1 teaspoon vegetable oil (optional, to help loosen)
Instructions
To make cookie base
In a large bowl, combine cake mix and flour. Whisk until clumps disappear. Add eggs, oil, and vanilla; mix until smooth.
Wrap the dough in plastic wrap. Note: The dough will be oily.
Refrigerate at least 2 hours.
To make Cheesecake Filling
Mix together cream cheese, powdered sugar, and vanilla until smooth. Using a teaspoon, scoop out cheesecake filling and place on a plate. Continue scooping into teaspoon balls until you have at least 20.
Place plate in the freezer and freeze for at least 2 hours.
Pre-heat oven to 350 degrees. Line a large baking sheet with parchment paper.

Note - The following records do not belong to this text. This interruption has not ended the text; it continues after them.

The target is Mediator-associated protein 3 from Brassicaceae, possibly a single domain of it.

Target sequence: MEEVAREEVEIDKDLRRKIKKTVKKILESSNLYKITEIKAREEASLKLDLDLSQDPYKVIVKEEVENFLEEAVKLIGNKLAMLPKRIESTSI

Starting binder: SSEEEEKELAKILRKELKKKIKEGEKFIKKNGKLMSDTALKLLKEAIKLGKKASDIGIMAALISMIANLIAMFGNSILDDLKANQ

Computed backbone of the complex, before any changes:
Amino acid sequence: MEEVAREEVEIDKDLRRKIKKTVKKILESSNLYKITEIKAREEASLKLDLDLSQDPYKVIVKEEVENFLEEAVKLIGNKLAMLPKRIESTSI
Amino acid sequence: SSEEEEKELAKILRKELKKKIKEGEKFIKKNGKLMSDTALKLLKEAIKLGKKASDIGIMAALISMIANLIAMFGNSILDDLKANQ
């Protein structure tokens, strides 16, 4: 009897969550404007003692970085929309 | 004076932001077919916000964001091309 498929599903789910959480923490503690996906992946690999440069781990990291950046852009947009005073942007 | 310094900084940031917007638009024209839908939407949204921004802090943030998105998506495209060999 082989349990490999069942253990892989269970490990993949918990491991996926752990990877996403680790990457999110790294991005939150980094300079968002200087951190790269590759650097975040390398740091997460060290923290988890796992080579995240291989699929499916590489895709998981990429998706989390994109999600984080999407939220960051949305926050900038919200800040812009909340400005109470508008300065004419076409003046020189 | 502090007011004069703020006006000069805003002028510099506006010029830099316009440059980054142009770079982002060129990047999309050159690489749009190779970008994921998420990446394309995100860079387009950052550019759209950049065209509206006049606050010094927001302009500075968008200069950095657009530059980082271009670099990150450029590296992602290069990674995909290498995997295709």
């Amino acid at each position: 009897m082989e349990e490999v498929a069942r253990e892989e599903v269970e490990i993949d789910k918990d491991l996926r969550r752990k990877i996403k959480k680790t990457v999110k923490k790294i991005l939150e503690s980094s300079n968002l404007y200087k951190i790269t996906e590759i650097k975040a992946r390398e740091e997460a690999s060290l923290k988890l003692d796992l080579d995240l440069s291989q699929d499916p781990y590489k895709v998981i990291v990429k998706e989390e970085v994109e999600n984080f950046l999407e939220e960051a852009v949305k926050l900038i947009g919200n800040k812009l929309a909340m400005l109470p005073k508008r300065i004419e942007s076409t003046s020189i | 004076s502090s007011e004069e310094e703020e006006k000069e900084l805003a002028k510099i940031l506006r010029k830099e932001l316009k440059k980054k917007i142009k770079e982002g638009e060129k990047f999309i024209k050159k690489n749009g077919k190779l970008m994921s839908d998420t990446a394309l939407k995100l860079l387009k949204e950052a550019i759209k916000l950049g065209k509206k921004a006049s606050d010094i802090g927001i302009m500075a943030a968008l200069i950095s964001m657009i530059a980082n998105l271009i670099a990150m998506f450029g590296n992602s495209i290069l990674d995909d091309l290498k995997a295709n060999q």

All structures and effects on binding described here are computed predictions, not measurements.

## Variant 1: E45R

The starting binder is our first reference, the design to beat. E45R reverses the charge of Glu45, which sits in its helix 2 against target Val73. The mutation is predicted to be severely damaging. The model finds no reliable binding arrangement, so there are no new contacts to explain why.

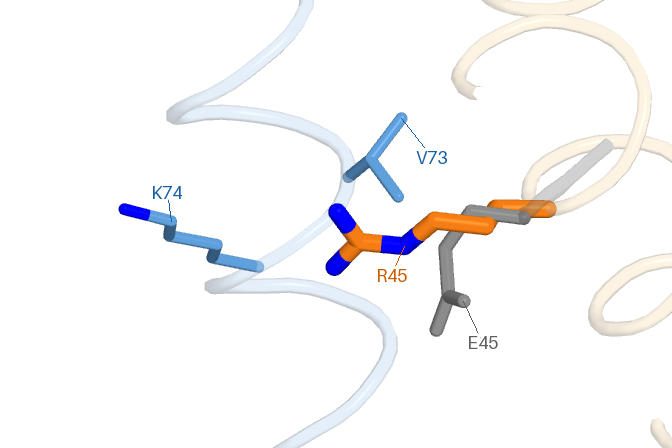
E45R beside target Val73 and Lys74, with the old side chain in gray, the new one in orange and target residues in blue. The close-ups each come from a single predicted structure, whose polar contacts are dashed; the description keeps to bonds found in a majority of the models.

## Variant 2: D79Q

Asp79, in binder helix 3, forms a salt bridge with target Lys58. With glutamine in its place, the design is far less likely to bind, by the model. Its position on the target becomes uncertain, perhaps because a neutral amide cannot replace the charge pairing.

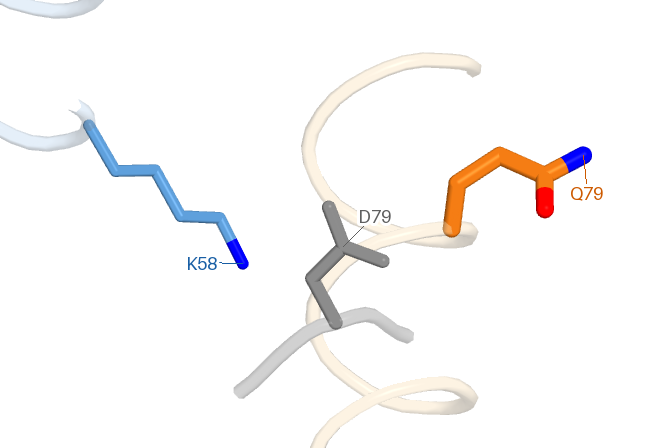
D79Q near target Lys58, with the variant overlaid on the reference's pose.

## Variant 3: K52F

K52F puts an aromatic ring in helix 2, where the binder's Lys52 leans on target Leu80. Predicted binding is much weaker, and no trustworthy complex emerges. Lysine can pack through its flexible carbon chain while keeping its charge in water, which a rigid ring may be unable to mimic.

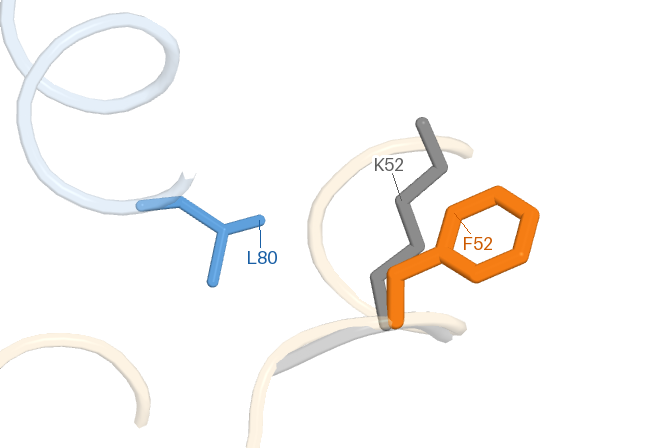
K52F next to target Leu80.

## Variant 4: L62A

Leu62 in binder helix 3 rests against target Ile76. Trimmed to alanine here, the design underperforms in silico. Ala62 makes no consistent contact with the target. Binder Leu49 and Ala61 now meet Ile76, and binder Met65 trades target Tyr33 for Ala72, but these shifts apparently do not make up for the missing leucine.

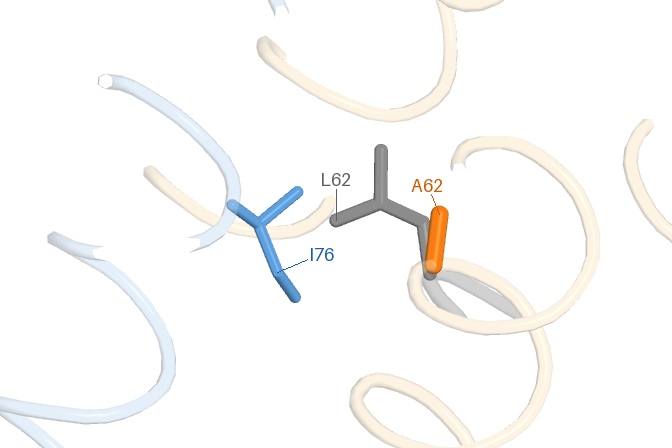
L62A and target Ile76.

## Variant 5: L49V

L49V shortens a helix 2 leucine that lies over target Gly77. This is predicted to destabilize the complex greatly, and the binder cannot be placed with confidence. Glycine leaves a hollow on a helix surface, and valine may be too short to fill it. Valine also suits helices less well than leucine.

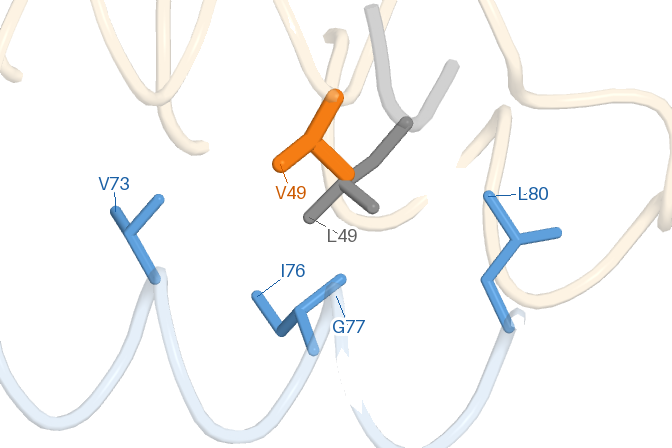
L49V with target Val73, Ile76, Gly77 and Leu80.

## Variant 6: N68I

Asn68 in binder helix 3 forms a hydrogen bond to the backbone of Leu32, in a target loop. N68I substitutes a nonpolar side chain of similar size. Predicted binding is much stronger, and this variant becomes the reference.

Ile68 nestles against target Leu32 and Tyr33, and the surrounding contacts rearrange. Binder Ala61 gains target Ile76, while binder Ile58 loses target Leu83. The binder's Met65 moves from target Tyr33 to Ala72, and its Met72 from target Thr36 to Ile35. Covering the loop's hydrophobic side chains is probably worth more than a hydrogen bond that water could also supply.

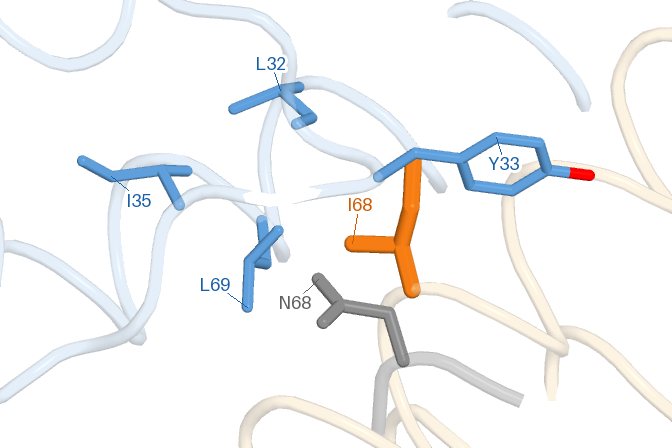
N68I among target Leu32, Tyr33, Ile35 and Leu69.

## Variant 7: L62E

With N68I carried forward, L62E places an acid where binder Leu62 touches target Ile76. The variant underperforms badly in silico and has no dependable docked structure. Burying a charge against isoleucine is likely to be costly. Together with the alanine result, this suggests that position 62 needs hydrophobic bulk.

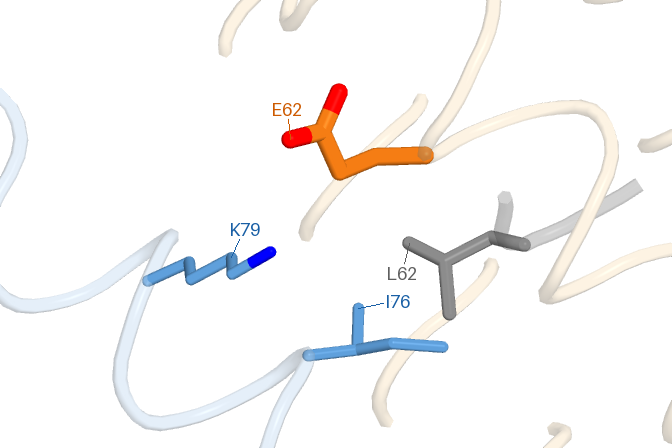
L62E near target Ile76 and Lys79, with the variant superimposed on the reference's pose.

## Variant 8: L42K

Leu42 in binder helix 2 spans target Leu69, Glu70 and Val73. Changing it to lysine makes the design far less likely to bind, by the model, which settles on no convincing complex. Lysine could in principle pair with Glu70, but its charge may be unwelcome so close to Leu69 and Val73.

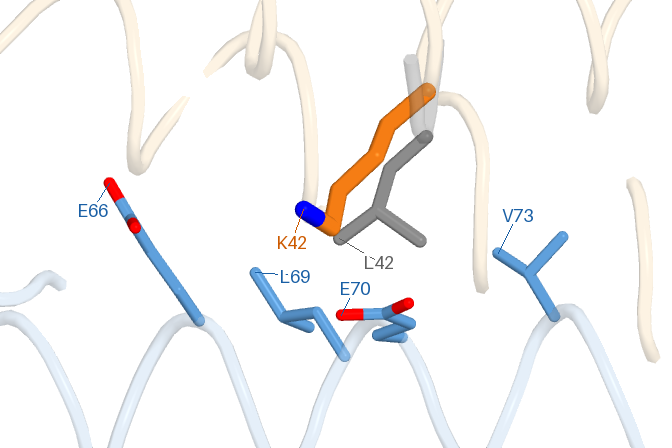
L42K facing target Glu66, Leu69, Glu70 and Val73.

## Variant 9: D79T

To assemble the cookies, take about ⅛ cup of red velvet cookie dough and flatten in your hands.
Place a teaspoon of cheesecake filling in the center and wrap the cookie dough around the filling.
Gently roll into a ball and place on prepared baking sheet.
Bake only 5 cookies at a time. The cookies are large and will spread.
Bake 11-13 minutes or until the cookies begin to crackle.
Let the cookies cool on the baking sheet for 5 minutes.
Remove from baking sheet to a wire cooling rack and cool completely.
Melt the white chocolate chips in a microwave safe bowl or over a double boiler. Add a few drops of vegetable oil if you are having trouble getting a smooth consistency. Drizzle the white chocolate with a fork over the cooled cookies. Let the cookies set until the chocolate hardens.